KataCon 2020: Billy Taylor on Key Actions

Key Actions vs. Key (Performance) Indicators

Billy Taylor – Photo by Michele Butcher / Lean Frontiers

Another concept Billy brought out in his presentation was the difference between what he calls “Key Actions” (KA) and “Key Indicators” (KI) – often called Key Performance Indicators (KPI).

He actually introduced me (and a couple of other attendees) to the concept the previous evening. (Did I mention that a lot of the rich discussion took place in the lobby bar?)

We use the concept in Toyota Kata, we call them the “process metric” and the “performance metric” but I think Billy’s explanation offers more clarity than I have been able to pull off in the past.

He also ties it back into “what we must practice” to get the outcome we want.

In short, I look at the outcomes (the performance) I want, then ask “What actions, if they were carried out consistently, would give me this performance?” Those are the things that must be tracked, improved, and practiced.

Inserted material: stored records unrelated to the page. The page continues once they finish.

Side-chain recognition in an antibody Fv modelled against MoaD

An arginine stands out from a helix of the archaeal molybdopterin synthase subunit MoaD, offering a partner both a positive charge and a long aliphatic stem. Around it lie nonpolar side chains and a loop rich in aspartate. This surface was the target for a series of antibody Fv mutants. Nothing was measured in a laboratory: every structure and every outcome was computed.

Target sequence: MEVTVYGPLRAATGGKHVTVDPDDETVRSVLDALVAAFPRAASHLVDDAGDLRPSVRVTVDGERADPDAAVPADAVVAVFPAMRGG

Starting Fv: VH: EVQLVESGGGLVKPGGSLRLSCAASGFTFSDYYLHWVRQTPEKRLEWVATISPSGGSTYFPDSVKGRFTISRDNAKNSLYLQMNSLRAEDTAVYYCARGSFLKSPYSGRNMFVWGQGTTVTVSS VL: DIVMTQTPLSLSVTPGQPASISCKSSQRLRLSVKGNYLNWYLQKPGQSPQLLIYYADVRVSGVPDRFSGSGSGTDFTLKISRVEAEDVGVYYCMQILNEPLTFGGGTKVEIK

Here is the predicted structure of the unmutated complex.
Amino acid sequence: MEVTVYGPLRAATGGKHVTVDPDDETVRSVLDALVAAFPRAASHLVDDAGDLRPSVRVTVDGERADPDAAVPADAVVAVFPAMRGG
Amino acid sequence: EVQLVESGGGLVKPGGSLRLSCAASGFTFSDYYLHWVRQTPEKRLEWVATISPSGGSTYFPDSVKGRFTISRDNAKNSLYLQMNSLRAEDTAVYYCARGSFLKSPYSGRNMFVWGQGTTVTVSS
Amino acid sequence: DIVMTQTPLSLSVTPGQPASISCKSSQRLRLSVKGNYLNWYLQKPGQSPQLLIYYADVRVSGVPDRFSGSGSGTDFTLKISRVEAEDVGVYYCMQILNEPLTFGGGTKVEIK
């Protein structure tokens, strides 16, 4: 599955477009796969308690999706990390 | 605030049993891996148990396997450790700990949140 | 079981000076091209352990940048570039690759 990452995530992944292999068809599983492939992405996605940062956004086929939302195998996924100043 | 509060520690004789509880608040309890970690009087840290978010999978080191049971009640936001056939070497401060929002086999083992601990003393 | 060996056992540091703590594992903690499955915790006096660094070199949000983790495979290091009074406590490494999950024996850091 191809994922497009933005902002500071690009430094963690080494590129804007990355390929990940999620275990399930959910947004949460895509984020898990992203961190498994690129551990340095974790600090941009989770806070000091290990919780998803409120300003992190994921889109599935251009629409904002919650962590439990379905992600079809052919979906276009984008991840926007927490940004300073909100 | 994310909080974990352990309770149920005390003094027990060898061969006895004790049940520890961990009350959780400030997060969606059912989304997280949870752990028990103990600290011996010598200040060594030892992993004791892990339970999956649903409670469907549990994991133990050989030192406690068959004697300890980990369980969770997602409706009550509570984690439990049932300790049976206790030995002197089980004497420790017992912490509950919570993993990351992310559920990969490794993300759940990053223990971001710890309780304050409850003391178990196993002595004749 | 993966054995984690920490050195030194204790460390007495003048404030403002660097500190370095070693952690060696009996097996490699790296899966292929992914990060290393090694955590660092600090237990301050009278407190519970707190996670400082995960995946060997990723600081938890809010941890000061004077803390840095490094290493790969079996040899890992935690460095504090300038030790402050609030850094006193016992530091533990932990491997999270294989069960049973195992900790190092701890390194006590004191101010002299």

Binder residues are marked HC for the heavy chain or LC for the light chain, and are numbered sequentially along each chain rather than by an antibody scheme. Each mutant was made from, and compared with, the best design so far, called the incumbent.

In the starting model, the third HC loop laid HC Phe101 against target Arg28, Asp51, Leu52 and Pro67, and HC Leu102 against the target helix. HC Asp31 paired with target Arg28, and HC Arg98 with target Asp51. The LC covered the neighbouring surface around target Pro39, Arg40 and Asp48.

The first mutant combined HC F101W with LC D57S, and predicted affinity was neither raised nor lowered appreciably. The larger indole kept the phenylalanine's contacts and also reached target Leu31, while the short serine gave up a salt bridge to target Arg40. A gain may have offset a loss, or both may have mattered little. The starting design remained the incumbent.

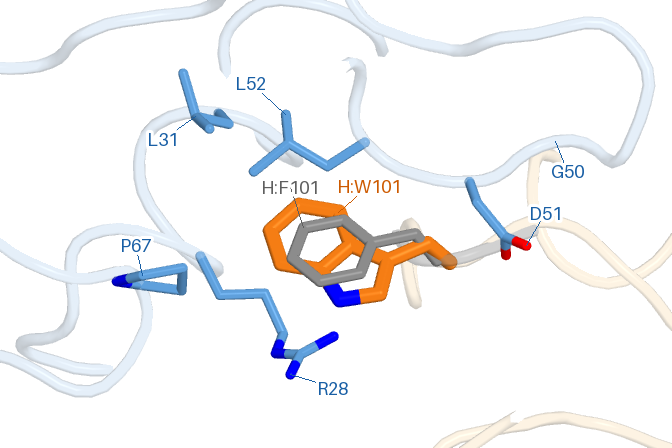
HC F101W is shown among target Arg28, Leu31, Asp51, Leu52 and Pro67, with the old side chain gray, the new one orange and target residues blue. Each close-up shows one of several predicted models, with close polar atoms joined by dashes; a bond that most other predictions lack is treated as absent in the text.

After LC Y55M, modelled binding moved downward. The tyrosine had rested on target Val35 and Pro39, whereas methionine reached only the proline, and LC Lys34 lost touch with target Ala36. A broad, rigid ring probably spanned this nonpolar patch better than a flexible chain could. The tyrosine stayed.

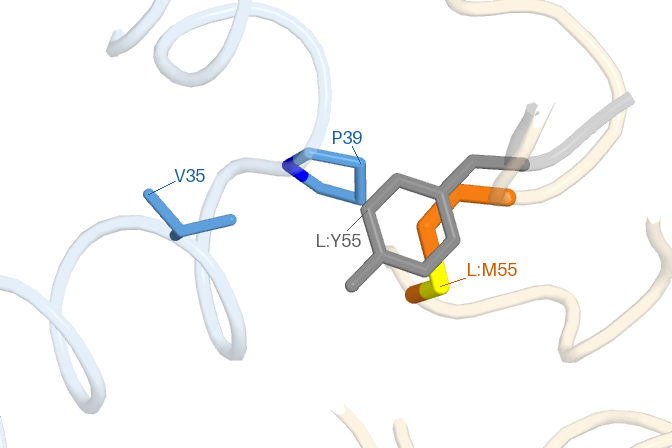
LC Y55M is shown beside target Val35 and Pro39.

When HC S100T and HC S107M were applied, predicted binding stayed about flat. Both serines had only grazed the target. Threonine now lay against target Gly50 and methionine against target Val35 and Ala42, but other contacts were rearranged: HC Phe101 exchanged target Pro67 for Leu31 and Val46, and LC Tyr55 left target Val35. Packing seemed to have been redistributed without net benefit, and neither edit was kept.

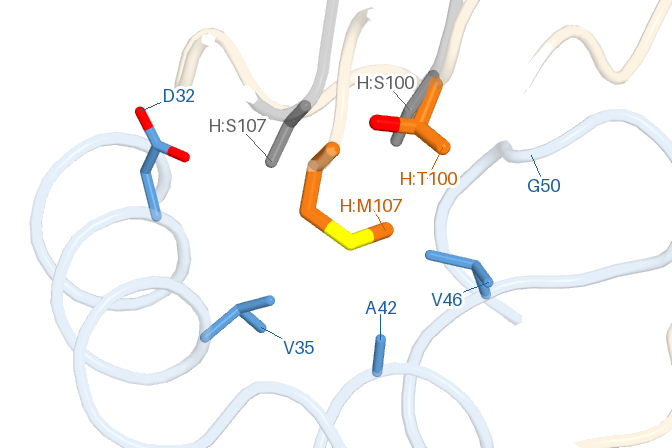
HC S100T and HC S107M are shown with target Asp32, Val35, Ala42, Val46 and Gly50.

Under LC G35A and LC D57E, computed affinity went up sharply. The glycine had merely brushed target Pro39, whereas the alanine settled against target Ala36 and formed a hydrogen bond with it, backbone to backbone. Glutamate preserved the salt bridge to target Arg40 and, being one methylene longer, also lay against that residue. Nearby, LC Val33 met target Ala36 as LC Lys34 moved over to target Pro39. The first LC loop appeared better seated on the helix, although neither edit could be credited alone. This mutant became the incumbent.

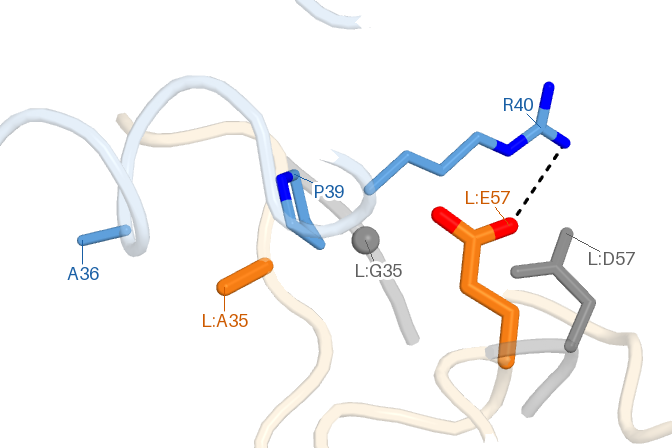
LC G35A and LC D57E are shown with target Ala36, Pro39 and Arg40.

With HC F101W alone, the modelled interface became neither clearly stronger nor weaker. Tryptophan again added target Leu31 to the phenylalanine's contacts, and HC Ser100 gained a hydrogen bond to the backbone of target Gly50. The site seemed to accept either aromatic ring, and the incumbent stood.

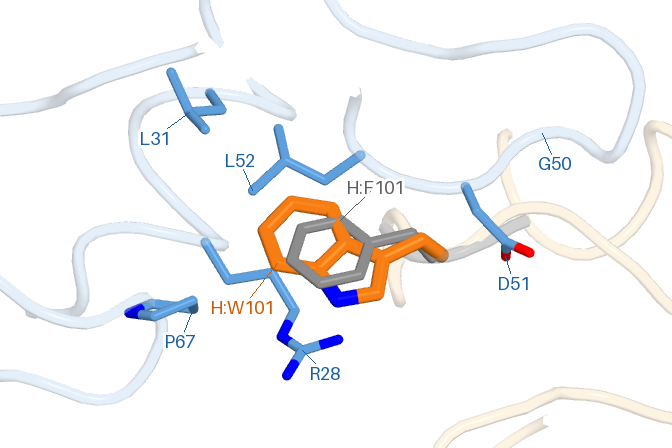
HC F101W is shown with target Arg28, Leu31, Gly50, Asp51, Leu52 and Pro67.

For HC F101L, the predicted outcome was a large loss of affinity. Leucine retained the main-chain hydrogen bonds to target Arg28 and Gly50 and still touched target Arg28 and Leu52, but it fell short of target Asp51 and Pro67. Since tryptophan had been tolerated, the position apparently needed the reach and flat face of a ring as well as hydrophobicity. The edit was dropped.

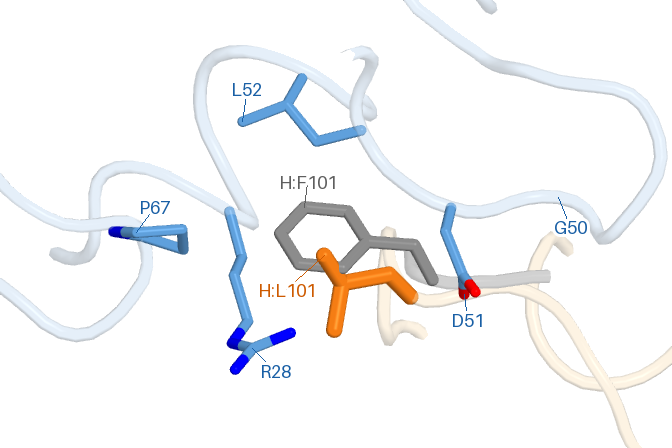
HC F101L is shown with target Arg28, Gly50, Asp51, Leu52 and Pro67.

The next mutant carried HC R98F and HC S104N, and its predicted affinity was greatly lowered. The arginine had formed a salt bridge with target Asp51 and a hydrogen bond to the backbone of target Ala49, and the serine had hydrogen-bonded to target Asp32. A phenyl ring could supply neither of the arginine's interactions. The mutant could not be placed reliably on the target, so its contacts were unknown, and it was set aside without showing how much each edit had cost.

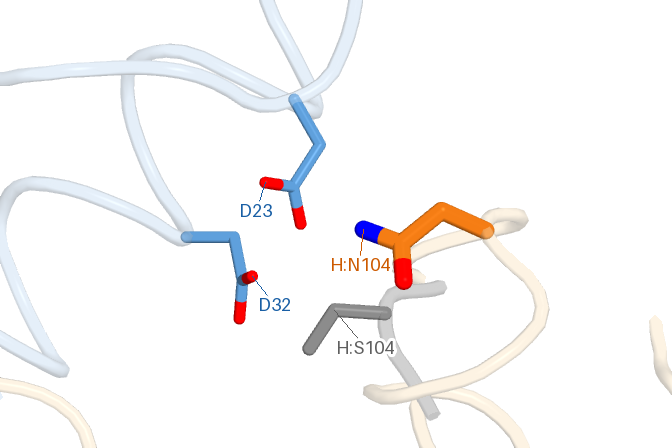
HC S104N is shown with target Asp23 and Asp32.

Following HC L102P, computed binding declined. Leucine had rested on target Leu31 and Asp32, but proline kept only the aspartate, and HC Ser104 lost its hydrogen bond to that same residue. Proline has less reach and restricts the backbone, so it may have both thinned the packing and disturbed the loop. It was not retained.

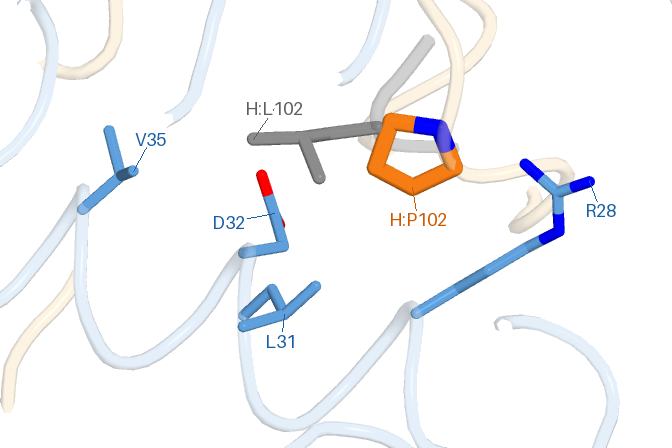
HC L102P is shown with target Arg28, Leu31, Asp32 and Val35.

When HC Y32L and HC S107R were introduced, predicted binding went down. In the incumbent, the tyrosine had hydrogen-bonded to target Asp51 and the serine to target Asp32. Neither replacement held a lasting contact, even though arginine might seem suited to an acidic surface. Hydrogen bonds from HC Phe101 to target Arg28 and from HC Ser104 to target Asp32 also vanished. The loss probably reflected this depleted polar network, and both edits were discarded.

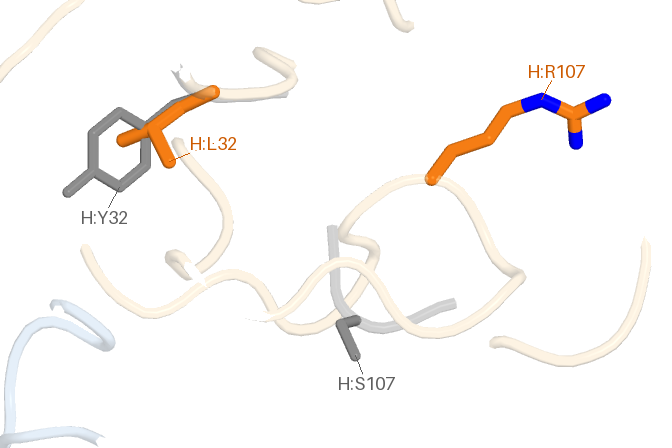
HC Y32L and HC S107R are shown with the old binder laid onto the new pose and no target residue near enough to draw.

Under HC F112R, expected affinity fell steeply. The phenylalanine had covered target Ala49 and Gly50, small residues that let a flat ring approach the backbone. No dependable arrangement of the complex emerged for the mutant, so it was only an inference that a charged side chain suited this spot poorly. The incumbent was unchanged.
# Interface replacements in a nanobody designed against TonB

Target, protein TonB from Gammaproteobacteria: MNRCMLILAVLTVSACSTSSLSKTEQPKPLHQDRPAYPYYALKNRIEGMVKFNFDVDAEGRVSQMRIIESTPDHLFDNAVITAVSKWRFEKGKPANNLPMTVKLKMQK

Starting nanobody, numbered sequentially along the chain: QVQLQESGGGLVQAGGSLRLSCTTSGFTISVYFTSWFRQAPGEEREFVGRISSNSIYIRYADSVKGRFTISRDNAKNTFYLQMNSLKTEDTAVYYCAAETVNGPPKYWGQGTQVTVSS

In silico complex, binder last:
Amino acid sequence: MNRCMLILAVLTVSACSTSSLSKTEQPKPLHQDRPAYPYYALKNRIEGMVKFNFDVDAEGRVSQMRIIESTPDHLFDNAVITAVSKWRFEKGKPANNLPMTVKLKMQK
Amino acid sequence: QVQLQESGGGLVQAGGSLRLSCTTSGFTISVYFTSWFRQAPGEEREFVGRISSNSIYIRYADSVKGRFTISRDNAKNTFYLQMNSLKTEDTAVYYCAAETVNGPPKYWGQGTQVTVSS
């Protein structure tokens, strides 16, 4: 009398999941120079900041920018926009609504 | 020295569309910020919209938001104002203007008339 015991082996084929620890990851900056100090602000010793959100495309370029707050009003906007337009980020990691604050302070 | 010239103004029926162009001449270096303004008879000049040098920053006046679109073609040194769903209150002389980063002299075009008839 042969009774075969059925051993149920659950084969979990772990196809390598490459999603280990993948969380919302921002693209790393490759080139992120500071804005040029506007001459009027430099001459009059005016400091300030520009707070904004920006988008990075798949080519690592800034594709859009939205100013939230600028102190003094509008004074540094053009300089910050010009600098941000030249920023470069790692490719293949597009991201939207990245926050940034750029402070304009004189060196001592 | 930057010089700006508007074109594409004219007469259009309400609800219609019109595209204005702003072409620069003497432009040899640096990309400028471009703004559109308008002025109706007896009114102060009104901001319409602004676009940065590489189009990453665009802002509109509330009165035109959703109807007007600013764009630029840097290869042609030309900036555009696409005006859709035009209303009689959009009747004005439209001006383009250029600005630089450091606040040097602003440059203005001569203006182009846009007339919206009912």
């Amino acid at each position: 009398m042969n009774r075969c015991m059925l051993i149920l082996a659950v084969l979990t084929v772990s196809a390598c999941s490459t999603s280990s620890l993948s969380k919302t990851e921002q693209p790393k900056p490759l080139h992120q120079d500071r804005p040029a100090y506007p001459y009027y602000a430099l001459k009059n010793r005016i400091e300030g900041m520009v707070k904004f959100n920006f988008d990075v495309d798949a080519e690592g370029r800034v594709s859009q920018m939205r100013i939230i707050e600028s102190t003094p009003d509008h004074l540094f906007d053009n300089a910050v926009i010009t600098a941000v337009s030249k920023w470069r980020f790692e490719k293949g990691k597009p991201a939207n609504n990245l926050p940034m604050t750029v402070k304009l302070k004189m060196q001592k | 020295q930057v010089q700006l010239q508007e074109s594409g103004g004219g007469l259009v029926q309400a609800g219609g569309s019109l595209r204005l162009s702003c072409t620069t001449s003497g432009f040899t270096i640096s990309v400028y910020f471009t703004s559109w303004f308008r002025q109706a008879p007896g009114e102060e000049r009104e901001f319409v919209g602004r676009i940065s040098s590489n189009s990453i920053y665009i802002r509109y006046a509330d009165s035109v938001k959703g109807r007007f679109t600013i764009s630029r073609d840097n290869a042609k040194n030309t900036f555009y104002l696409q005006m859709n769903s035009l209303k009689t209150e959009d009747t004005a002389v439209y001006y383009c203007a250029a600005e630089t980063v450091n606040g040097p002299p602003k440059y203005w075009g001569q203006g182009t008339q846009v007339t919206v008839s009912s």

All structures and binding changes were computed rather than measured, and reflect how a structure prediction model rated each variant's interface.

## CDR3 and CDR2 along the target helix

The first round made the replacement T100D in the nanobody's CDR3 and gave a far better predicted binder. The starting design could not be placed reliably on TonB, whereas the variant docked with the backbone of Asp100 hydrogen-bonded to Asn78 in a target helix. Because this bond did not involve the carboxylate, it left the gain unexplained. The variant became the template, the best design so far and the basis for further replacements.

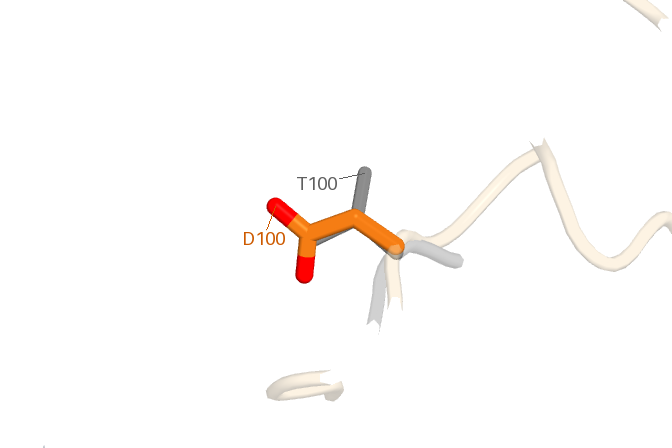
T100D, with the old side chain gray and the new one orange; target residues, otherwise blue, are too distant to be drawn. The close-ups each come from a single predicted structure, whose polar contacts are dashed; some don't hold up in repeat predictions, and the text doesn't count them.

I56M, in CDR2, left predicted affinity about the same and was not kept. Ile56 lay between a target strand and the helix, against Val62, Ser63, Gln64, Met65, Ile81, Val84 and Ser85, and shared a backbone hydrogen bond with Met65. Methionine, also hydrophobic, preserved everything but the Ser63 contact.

I kind of addressed this concept a few years ago in Delivering the Patient Satisfaction Experience. But I’d like to focus in a little better.

Continuing on the health care theme, a key performance indicator is “hospital acquired infections” – getting sick in the hospital. Everyone agrees that this metric should be as low as possible, ideally zero.

But just tracking the “hospital acquired infections” isn’t going to nudge the needle much. There may be periods when there are improvements if there is emphasis, but year on year these things tend to be frustratingly steady over the long run.

If I ask “What behaviors, what actions, should we take to diminish opportunities for these infections?” then one thing pops right up on top: Anyone interacting with a patient must wash (or sanitize) their hands before doing so. Every. Single. Time. That action alone would have a dramatic and measurable impact.

It is so important that some systems have automated tracking to ensure compliance with this simple rule. (It is amazing to me that, in general, some of the worst offenders are physicians, but that is a rant for another day.)

Key Action: Wash your hands. Key Indicator: Hospital Acquired Infections.

OK – what about industry?

“Our machine downtime is too high. We need to improve our availability.” Key Indicator, but not directly actionable. What actions, if we take them consistently, do we believe are critical to reliable equipment?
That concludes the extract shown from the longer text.